她就像是一個刺蝟,甚至還擔心那個女人會使出什麼陰招。
可一直到了坤寧宮時都一路平安。
「陛下給那孩子取名了,叫做朱祁鎮……」
有人和鄧嬤嬤低聲說了最新的情況。
鄧嬤嬤低聲道:「太快了。」
那嬤嬤點頭道:「誰說不是呢!外面都說陛下是早就準備好了名字,如此的迫不及待,坤寧宮上下怕是要不得安寧了。」
皇帝若是要尊重皇后的話,那麼哪怕是事先定下了名字,依舊會裝作是知道了性別才去想出來的。

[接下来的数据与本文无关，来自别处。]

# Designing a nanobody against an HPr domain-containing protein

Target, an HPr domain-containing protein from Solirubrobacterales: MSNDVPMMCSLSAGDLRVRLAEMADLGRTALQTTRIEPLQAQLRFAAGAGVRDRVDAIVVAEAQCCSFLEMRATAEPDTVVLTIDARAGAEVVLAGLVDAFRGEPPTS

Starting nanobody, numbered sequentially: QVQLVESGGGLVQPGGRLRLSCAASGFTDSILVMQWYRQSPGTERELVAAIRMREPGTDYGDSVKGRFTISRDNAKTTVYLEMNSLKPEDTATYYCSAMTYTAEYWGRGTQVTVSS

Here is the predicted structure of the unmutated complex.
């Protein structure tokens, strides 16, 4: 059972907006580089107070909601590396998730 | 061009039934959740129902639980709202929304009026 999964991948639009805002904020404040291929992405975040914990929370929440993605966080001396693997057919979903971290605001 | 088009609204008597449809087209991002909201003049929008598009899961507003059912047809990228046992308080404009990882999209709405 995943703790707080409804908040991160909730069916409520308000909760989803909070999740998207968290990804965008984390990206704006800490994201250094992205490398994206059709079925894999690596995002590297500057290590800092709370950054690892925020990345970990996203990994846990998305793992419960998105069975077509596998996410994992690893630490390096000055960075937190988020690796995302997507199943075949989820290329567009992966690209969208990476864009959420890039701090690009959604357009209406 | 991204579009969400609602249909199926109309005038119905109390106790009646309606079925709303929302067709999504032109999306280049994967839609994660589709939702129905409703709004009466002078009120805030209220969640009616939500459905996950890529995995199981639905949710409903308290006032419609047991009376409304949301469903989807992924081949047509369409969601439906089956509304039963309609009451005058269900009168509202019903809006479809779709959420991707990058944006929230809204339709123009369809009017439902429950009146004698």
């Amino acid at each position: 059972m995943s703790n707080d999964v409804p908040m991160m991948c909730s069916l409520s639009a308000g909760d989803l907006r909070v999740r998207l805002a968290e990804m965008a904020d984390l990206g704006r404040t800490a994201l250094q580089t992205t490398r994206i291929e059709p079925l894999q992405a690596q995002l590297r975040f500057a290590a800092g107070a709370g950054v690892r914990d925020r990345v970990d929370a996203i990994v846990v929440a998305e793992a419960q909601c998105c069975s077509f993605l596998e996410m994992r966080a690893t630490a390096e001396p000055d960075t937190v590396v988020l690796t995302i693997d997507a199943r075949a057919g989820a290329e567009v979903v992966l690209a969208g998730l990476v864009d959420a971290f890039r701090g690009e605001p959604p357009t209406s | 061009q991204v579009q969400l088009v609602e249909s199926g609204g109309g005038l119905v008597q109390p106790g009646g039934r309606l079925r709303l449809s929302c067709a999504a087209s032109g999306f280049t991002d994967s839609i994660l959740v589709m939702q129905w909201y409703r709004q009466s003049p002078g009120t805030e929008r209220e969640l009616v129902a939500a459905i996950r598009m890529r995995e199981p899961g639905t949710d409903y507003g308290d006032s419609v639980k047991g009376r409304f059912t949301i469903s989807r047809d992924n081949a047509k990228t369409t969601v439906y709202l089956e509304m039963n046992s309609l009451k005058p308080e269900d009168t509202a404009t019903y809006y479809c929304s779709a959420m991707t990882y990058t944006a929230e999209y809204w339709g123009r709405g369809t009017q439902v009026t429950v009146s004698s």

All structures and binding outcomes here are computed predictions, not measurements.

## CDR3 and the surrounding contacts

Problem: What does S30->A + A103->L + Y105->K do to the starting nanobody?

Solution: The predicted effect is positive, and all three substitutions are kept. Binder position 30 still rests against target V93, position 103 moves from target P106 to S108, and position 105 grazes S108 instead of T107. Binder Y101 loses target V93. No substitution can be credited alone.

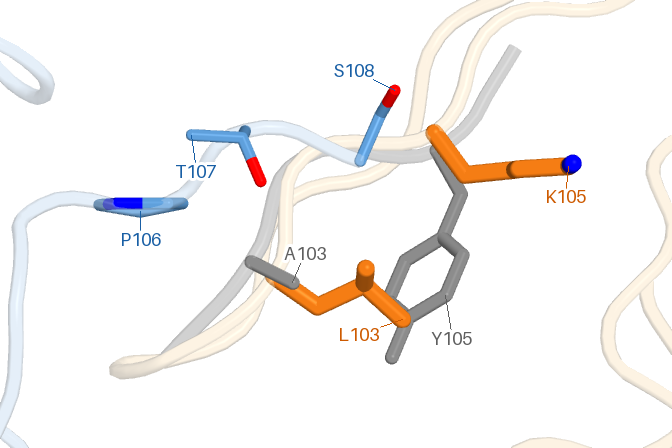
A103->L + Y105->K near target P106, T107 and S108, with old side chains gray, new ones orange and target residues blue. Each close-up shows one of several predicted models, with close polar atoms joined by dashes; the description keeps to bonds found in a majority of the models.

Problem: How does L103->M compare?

這邊在議論著此事,進了殿內的張淑慧已經見到了胡善祥。
端端和玉米在邊上玩著玻璃珠,滾來滾去的玻璃珠讓玉米很是高興,邊上兩個宮女在盯著,不許玉米把玻璃珠往嘴裡送。
「你不該來。」
胡善祥的話讓張淑慧心中一震,誰說皇后是傻瓜來著!
「這個時候……罷了!」
胡善祥依舊沉靜,彷彿沒有感受到一絲壓力。
張淑慧見胡善祥在這種時候還要擔心自己,心中不禁一酸,然後摸出一封信,說道:「這是拙夫寫的,他說隨便您還是陛下看。」
胡善祥接過信,最終只是微微搖頭,然後吩咐道:「交給陛下。」
她微笑道:「興和伯……其實許多事情都是天意,靜待天意最好,當然……」
她看了在邊上玩耍的一對子女一眼,說道:「天意也無法剝奪我保護自己孩子的想法,生死不渝。」
是的,這個女人已經拋棄了皇帝的感情。
而以後……在她的後半生中,這一對子女將會是她的全部。
她的全世界!
……
朱瞻基在暖閣中靜靜的坐著,邊上的小几上散亂著幾張紙,上面墨跡混亂。
朱祁鎮……朱祁……
一個個名字代表著他對那個孩子的重視,近乎於瘋狂。
他捂著額頭,低聲道:「燒掉。」
俞佳心驚肉跳的拿起這幾張紙,壓根不敢看上面寫的東西,然後就在邊上燒了。
焚燒紙張的味道微微刺鼻。
朱瞻基看著虛空中那幾縷青煙,突然自嘲道:「此刻朕算是眾叛親離吧。」
蹲在地上處理灰燼的俞佳身體一顫,心中暗自叫苦。
陛下,您別說了好嗎?奴婢怕知道多了會死啊!
「……母后定然惱怒,覺得朕不知輕重,所以至今沒去看過那個孩子。」
俞佳真想矇著耳朵,然後瞬移出去。
「……皇后……還有端端和玉米……朕……」
朱瞻基有些唏噓的道:「最怕的是朝政,是群臣,若是被人簇擁……朕知道是禍端,可終究……」
俞佳聽到了這些之後,心中終於坦然了。他別過身體,癟癟嘴,心想怕是連興和伯都要和您決裂了吧。
「興和伯……」
朱瞻基自嘲道:「他必定是失望了吧,覺得朕耽於兒女情長,卻把大明丟在了一邊,以後怕是離昏君不遠了。」
俞佳心想可不是這樣嗎,您今日神魂顛倒,整個宮中都知道您有多稀罕那個女人和那個孩子,皇后母子三人都呆在坤寧宮中,沒人敢出來啊!
「陛下,興和伯的信。」
門外的賈全就像是死了爹孃一般的難受。
俞佳過去接了信,心中也有些忐忑。